Wu Danny T Y, Meganathan Karthikeyan, Newcomb Matthew, Ni Yizhao, Dexheimer Judith W, Kirkendall Eric S, Spooner S Andrew
Department of Biomedical Informatics, University of Cincinnati, Cincinnati, OH.
Department of Pediatrics, University of Cincinnati, Cincinnati, OH.
AMIA Annu Symp Proc. 2018 Dec 5;2018:1103-1109. eCollection 2018.
Dosing errors due to erroneous body weight entry can be mitigated through algorithms designed to detect anomalies in weight patterns. To prepare for the development of a new algorithm for weight-entry error detection, we compared methods for detecting weight anomalies to human annotation, including a regression-based method employed in a real-time web service. Using a random sample of 4,000 growth charts, annotators identified clinically important anomalies with good inter-rater reliability.
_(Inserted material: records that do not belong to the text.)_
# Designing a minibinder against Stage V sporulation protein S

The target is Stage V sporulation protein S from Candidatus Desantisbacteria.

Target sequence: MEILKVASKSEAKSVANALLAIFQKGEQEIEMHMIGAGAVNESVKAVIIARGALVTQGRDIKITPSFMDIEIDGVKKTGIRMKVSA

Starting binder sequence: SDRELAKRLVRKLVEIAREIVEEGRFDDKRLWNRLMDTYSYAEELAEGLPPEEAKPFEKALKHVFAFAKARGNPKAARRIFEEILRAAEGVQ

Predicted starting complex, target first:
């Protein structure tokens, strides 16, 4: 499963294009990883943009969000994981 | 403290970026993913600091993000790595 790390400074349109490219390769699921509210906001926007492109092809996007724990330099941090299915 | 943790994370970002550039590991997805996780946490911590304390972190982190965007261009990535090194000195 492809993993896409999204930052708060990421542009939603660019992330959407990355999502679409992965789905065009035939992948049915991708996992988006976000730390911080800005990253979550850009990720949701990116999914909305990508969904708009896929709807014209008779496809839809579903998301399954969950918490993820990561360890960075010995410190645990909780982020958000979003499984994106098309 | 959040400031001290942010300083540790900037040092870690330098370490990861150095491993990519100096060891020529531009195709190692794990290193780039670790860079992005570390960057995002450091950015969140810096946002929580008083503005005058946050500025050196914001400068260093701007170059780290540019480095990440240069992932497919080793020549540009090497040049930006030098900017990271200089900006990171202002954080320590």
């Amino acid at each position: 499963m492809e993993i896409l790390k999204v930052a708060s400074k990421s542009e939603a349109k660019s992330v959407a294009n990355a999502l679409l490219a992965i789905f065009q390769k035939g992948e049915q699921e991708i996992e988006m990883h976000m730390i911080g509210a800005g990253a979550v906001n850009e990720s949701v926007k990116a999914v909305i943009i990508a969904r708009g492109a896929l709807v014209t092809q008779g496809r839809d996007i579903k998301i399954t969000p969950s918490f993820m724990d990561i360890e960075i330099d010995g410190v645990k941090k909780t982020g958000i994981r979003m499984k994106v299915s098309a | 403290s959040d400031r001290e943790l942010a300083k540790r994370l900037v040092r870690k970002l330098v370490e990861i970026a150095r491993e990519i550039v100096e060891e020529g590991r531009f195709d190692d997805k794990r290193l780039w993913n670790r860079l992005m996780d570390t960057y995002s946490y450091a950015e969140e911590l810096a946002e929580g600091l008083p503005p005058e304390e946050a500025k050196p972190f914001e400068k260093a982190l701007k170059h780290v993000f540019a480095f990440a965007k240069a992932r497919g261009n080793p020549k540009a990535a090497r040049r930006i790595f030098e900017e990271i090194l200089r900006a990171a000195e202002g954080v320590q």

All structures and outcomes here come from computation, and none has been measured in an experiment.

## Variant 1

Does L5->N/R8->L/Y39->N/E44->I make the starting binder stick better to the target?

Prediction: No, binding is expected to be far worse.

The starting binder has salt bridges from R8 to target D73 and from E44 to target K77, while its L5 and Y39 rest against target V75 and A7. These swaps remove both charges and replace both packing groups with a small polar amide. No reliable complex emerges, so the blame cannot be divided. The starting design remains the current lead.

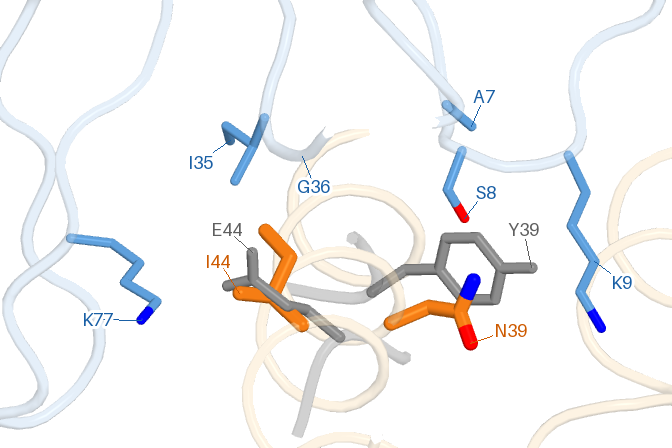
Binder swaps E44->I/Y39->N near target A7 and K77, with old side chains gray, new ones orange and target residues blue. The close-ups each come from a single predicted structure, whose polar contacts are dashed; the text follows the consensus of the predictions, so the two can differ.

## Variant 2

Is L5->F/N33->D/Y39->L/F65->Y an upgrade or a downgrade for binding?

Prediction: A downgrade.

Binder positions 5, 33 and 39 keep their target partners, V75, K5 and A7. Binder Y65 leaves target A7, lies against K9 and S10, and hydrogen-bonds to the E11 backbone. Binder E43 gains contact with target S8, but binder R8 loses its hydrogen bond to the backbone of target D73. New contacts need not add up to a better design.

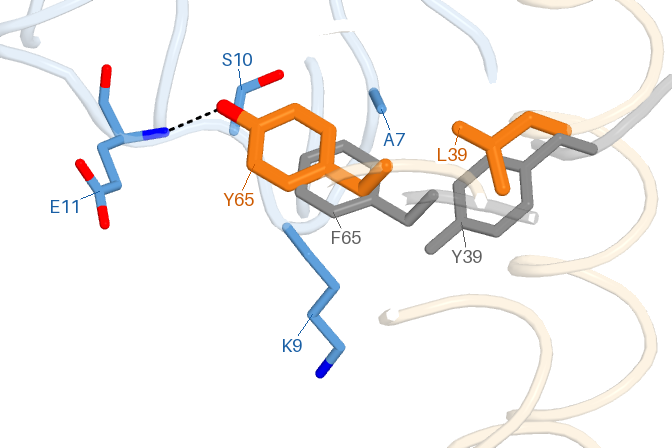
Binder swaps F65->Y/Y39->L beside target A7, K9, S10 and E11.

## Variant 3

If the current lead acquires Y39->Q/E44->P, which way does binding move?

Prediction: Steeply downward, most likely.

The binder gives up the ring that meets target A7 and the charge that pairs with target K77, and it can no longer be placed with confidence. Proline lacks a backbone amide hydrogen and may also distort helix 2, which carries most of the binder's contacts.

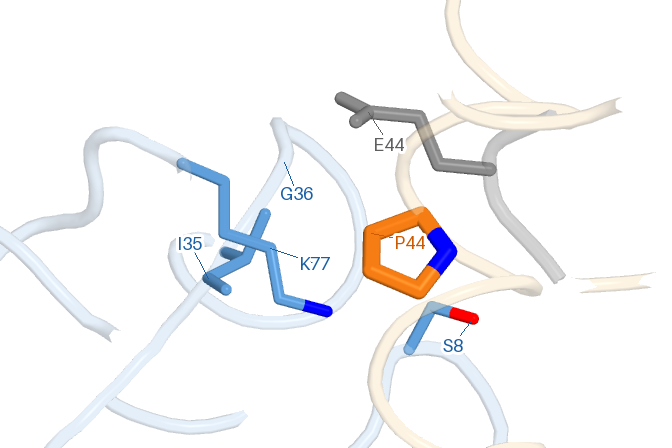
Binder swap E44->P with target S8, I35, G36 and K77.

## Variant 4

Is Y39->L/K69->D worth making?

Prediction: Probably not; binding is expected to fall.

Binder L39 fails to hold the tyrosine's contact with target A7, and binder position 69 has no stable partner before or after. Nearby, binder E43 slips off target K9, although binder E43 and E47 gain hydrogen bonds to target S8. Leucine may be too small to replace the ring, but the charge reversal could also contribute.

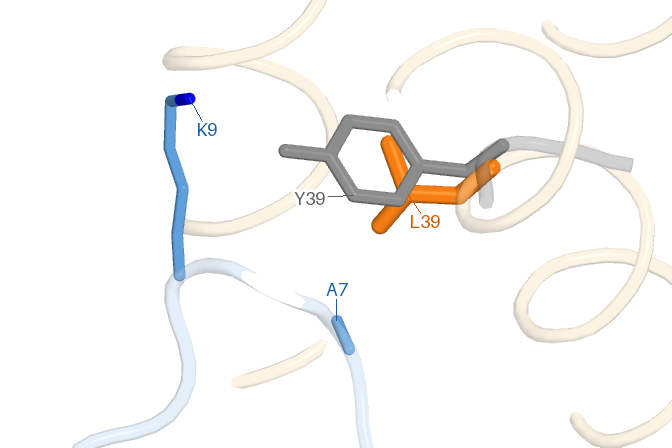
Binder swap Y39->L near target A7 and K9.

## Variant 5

Performance of the three detection algorithms was variable, with the best performance from the algorithm that takes into account weights collected after the anomaly was recorded. All methods were highly specific, but positive predictive value ranged from < 5% to over 82%. There were 203 records of missed errors, but all of these were either due to no prior data points or errors too small to be clinically significant. This analysis illustrates the need for better weight-entry error detection algorithms.
由于体重输入错误导致的给药错误,可以通过旨在检测体重模式异常的算法来减轻。为了准备开发一种用于体重输入错误检测的新算法,我们将检测体重异常的方法与人工标注进行了比较,包括一种在实时网络服务中使用的基于回归的方法。使用4000份生长图表的随机样本,标注人员识别出具有良好评分者间可靠性的临床重要异常。三种检测算法的性能各不相同,考虑到异常记录后收集的体重的算法表现最佳。所有方法的特异性都很高,但阳性预测值范围从<5%到超过82%。有203条漏报错误记录,但所有这些要么是由于没有先前的数据点,要么是错误太小以至于在临床上不显著。该分析表明需要更好的体重输入错误检测算法。